> _WORK ITEM_
Using the listing below, say how many of its lines hold "acid". Offer nothing beyond the number.

> _RECORDS SHOWN_
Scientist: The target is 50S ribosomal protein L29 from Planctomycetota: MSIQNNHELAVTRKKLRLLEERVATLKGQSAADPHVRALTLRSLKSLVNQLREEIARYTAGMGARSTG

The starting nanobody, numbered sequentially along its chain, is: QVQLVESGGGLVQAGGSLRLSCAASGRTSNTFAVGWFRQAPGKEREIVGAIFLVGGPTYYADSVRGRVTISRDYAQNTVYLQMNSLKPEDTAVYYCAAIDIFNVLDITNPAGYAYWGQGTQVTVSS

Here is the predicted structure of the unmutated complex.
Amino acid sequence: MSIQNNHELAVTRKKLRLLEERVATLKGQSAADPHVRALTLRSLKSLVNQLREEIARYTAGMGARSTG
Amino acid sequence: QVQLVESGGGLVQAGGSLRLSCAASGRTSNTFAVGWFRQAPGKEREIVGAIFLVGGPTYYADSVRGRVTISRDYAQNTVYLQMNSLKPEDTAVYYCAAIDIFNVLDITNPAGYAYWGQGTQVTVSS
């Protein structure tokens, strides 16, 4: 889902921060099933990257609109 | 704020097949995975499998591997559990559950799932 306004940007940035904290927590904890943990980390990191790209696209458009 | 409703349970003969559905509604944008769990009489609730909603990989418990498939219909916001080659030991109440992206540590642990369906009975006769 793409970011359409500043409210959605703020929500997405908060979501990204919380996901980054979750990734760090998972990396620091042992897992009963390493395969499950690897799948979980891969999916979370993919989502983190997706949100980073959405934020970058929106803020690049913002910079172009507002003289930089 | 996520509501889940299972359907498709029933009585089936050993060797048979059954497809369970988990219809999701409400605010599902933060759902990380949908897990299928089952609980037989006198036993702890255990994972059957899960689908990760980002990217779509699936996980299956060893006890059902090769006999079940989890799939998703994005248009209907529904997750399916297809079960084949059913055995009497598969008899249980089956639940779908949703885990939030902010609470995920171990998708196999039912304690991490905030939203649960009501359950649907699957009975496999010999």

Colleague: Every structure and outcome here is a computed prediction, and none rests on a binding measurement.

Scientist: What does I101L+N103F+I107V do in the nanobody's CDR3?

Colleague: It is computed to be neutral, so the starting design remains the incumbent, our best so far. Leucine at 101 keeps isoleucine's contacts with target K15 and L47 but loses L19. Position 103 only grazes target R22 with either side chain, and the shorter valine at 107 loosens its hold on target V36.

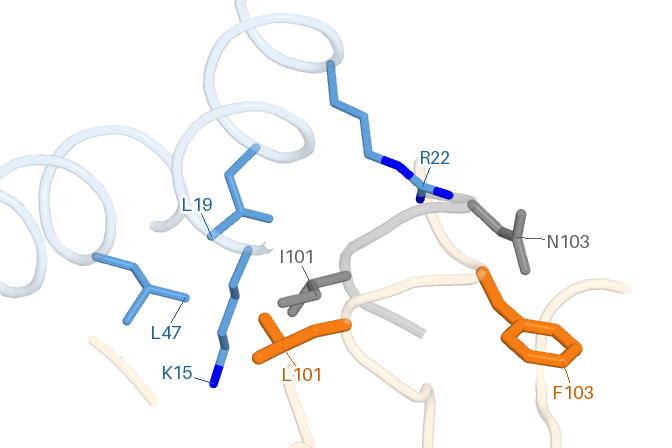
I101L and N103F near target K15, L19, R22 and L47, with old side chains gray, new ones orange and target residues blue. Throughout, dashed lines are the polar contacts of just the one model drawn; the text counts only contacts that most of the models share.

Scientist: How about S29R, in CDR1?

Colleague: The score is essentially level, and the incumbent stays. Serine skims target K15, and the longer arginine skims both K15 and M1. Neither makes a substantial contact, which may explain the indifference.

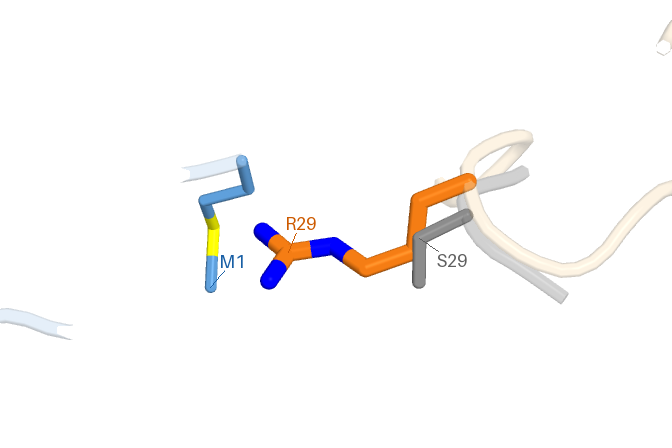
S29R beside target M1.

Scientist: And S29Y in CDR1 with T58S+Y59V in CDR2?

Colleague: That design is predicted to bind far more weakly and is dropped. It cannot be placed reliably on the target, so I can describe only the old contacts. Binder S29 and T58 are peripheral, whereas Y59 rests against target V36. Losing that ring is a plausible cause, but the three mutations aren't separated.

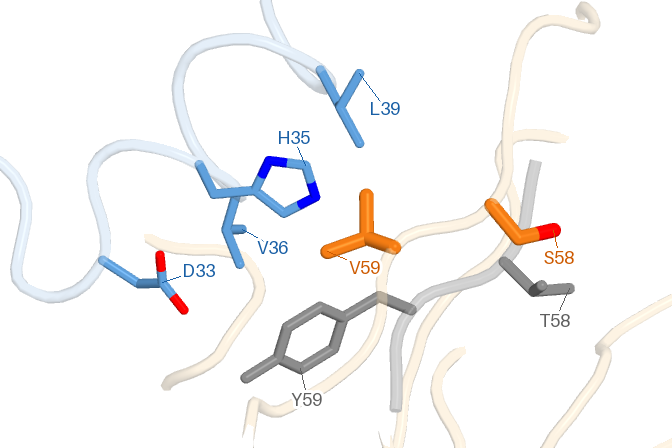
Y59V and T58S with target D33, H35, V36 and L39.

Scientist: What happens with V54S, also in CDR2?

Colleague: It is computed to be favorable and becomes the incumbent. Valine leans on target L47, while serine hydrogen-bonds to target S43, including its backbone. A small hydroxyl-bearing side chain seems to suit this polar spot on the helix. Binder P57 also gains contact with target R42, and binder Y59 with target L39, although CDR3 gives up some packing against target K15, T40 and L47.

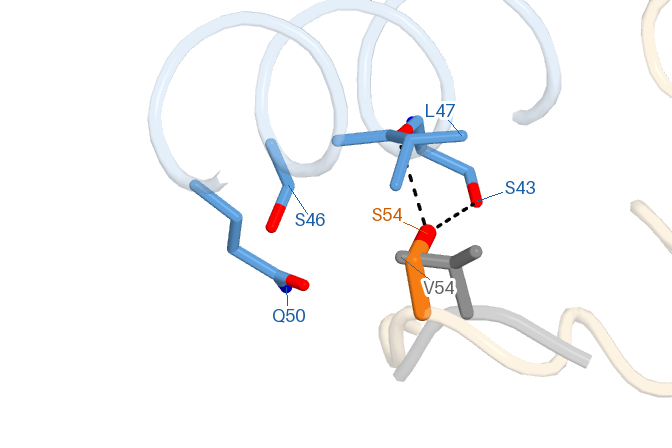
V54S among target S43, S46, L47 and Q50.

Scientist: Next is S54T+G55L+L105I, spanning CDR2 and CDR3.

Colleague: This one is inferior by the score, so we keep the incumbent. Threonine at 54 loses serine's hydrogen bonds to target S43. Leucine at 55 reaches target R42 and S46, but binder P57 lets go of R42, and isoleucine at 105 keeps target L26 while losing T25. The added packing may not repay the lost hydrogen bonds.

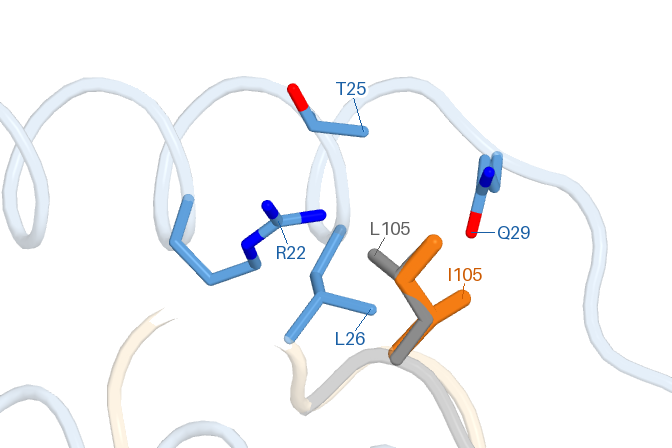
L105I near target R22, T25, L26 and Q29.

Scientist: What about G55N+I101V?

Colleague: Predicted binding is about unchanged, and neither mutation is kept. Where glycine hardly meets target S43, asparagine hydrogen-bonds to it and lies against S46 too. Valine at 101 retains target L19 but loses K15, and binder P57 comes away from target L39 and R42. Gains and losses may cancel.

> _YOUR SOLUTION_
2